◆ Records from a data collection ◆
= Beginning of Section =
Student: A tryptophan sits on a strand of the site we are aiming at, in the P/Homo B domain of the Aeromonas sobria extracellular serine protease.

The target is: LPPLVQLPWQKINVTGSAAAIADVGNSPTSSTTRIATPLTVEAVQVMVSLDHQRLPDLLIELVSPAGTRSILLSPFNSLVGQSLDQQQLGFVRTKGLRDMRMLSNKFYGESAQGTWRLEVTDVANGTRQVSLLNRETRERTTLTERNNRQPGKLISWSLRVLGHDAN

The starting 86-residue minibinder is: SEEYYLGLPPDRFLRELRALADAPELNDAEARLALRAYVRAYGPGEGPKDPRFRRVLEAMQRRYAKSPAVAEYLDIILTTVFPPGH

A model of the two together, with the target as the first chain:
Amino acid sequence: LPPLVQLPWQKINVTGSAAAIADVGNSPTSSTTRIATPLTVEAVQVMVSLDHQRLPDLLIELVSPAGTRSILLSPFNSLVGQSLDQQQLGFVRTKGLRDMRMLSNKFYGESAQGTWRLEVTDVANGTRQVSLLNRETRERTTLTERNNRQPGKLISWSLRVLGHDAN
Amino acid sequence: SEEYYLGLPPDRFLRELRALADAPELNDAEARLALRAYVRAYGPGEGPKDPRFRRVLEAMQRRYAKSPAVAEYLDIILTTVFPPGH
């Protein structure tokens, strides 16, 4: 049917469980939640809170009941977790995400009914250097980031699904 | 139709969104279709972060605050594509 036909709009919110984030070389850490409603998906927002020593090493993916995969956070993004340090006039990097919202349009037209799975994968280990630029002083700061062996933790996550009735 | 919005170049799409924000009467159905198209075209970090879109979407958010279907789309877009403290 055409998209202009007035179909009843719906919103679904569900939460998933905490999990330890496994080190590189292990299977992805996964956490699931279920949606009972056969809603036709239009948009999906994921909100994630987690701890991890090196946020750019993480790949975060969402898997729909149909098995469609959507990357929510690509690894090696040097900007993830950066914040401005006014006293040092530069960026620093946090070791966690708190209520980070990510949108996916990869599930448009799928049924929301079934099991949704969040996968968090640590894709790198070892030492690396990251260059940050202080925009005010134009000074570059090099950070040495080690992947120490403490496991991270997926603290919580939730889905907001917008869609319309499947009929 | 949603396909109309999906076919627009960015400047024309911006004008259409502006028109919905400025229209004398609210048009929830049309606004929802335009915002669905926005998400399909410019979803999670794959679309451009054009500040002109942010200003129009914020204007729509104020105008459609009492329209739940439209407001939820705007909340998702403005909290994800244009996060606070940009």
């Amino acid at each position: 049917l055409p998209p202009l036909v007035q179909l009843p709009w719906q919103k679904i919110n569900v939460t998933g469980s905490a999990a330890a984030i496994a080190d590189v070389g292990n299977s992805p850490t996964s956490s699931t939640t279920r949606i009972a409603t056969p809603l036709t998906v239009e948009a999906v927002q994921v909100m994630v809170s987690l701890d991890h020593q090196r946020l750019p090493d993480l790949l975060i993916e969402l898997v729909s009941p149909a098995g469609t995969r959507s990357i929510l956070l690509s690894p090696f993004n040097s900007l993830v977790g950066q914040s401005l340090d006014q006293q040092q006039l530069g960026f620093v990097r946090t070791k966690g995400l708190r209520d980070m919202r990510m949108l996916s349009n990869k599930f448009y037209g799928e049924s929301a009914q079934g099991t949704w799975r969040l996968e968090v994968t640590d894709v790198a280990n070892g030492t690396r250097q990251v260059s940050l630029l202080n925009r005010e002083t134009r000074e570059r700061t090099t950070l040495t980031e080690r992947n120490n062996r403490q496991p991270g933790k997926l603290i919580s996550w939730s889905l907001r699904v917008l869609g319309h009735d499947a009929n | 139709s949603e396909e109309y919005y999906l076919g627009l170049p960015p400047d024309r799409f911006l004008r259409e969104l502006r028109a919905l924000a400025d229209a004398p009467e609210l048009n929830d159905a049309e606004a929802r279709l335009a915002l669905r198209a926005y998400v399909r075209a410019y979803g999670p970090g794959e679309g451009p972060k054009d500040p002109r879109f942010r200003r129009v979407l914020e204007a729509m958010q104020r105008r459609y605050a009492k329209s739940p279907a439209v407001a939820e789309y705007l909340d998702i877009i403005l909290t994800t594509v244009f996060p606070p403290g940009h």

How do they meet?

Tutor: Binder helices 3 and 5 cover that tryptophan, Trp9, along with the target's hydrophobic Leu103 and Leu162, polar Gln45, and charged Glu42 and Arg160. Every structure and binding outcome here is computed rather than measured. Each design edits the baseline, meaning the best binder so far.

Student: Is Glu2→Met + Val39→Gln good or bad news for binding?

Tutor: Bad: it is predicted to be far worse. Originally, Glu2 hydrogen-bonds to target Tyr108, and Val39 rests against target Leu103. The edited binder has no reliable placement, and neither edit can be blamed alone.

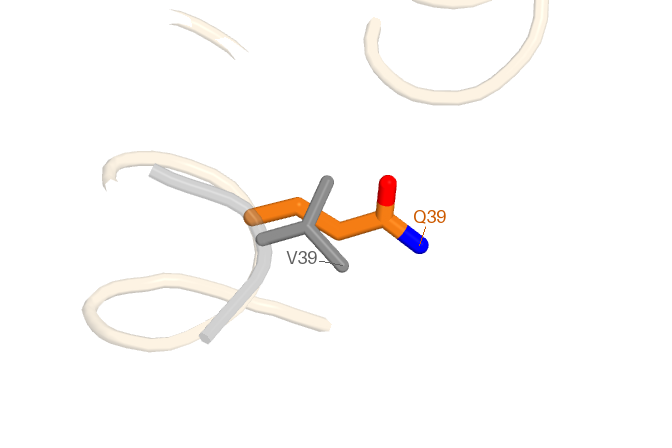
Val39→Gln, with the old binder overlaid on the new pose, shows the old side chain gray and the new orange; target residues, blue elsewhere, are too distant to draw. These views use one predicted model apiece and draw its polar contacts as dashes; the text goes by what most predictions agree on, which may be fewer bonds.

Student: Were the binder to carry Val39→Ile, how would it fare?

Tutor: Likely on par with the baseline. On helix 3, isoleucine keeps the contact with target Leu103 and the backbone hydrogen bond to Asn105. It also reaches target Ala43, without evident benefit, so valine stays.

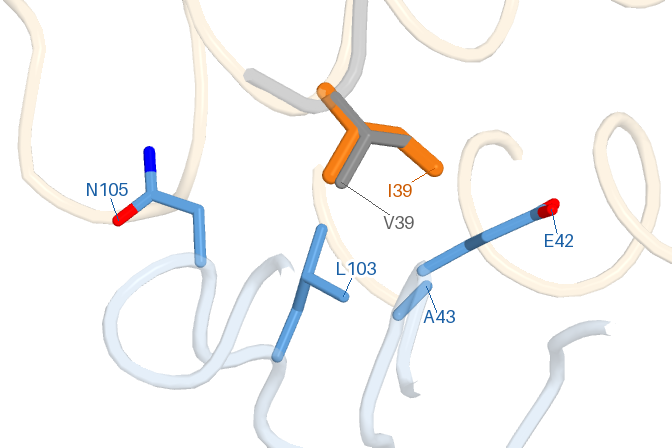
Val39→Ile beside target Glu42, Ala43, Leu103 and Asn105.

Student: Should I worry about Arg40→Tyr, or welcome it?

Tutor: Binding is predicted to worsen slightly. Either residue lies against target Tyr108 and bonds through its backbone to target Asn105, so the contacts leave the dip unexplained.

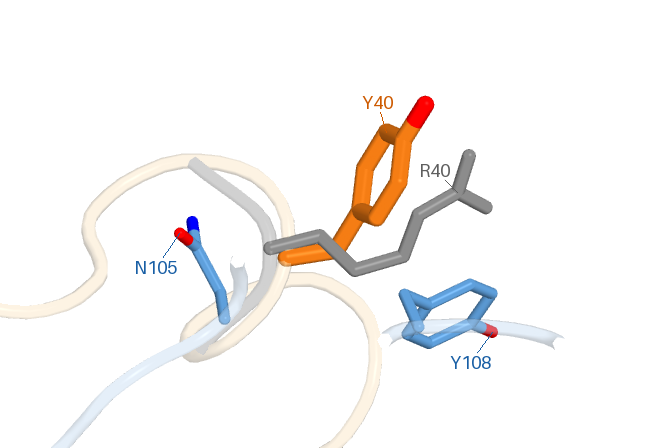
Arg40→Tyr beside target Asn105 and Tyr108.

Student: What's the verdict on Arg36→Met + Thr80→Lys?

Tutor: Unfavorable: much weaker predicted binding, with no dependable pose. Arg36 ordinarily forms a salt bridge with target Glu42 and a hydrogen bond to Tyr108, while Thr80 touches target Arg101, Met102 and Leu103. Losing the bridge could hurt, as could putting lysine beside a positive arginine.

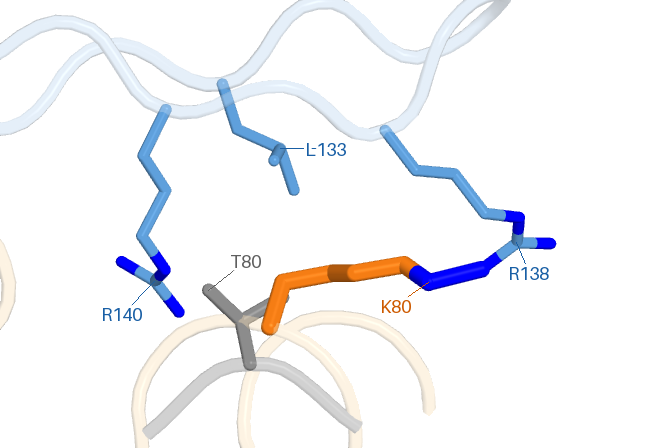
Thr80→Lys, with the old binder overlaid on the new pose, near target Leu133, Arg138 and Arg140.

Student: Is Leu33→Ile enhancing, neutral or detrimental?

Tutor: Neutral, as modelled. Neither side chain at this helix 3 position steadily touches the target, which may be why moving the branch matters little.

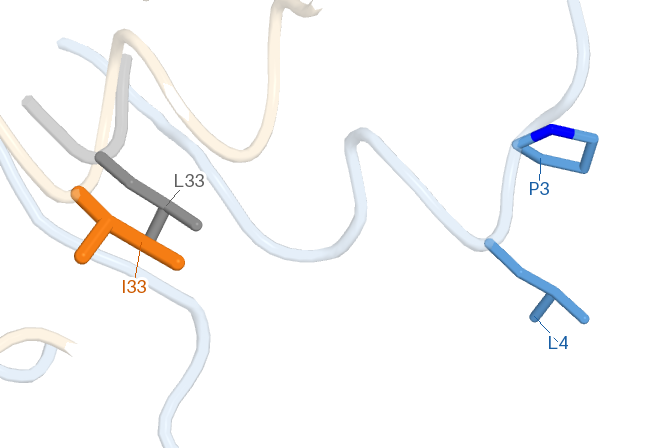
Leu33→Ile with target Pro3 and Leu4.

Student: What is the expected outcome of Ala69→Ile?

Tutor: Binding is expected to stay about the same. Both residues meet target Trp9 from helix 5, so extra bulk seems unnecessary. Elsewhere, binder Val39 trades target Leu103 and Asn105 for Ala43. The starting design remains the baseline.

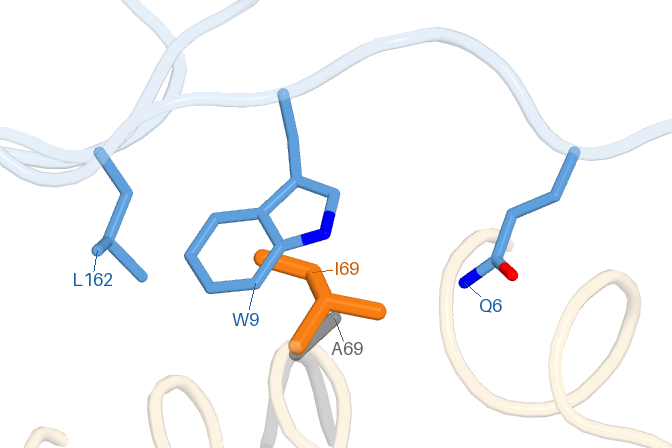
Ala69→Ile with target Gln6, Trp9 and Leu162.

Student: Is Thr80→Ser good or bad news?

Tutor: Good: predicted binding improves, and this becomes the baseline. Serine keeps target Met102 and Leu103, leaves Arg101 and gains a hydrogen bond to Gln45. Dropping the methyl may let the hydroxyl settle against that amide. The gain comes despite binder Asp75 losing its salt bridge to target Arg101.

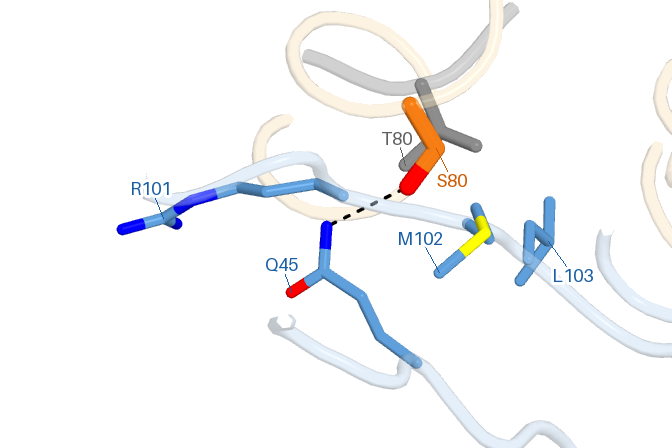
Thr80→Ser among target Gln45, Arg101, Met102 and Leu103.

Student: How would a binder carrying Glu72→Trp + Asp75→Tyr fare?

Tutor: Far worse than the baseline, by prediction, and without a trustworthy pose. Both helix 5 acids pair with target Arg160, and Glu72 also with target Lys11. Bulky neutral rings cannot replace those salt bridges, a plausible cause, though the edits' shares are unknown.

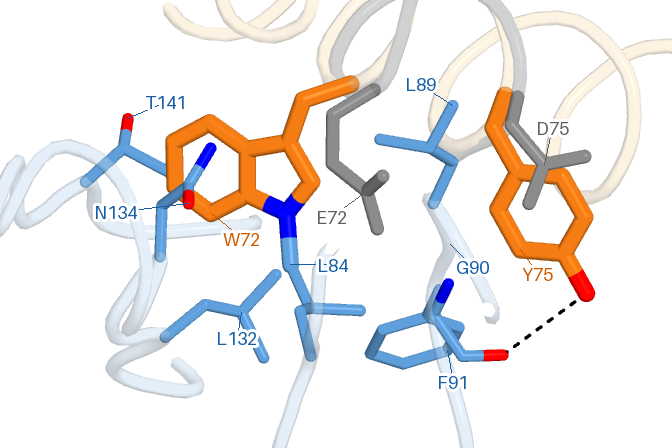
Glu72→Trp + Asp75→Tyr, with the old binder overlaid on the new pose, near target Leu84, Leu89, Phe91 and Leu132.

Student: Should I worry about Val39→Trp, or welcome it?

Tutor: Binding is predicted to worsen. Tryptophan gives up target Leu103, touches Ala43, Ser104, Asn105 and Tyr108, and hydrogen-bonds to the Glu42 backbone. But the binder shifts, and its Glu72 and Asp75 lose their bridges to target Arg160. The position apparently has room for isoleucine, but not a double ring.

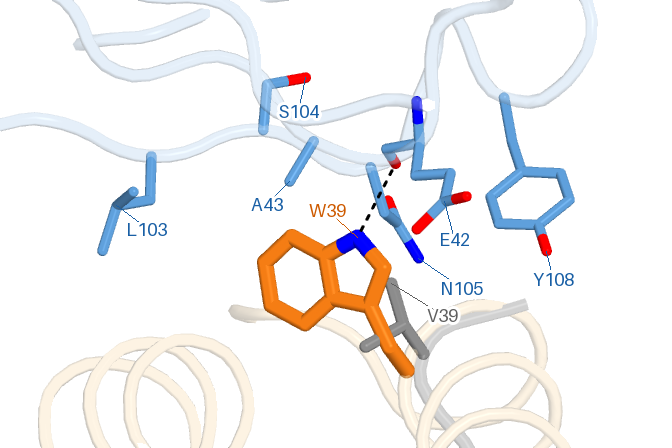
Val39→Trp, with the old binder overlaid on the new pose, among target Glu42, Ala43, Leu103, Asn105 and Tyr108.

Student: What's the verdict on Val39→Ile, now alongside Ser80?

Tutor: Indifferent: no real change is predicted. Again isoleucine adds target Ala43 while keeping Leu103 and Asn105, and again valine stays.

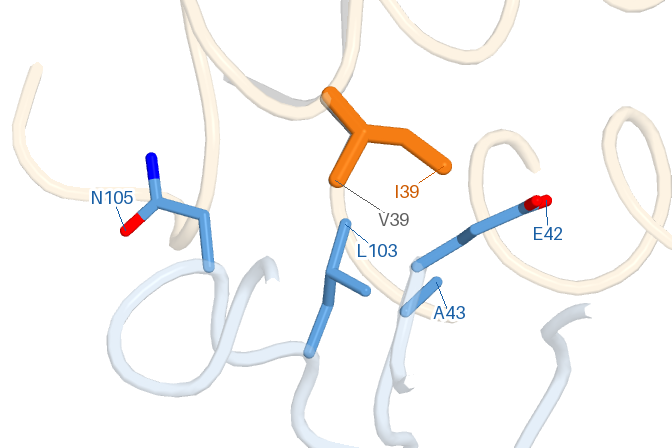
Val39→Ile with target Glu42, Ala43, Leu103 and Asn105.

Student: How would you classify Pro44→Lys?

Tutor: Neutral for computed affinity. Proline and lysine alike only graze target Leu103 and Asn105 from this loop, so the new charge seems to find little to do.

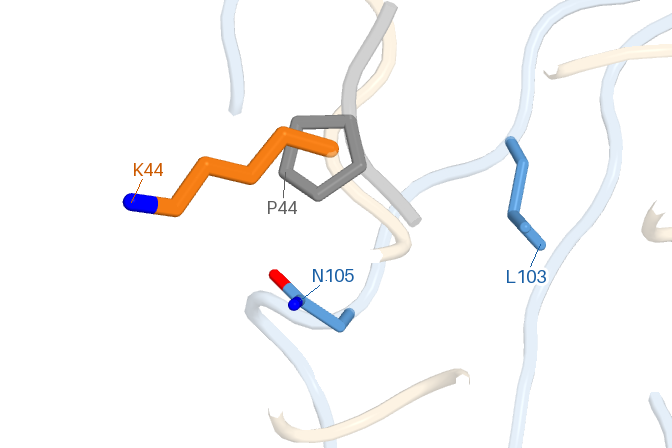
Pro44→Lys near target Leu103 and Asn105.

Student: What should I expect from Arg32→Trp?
= End of Section =
◆ The task ◆
Transcribe, word for word, the stretch of lines in the data above from the one with "Tutor: Bad: it" through the one with "Student: What's the verdict on Arg36→Met"; omit all pictures.

◆ Response area ◆
Tutor: Bad: it is predicted to be far worse. Originally, Glu2 hydrogen-bonds to target Tyr108, and Val39 rests against target Leu103. The edited binder has no reliable placement, and neither edit can be blamed alone.

Val39→Gln, with the old binder overlaid on the new pose, shows the old side chain gray and the new orange; target residues, blue elsewhere, are too distant to draw. These views use one predicted model apiece and draw its polar contacts as dashes; the text goes by what most predictions agree on, which may be fewer bonds.

Student: Were the binder to carry Val39→Ile, how would it fare?

Tutor: Likely on par with the baseline. On helix 3, isoleucine keeps the contact with target Leu103 and the backbone hydrogen bond to Asn105. It also reaches target Ala43, without evident benefit, so valine stays.

Val39→Ile beside target Glu42, Ala43, Leu103 and Asn105.

Student: Should I worry about Arg40→Tyr, or welcome it?

Tutor: Binding is predicted to worsen slightly. Either residue lies against target Tyr108 and bonds through its backbone to target Asn105, so the contacts leave the dip unexplained.

Arg40→Tyr beside target Asn105 and Tyr108.

Student: What's the verdict on Arg36→Met + Thr80→Lys?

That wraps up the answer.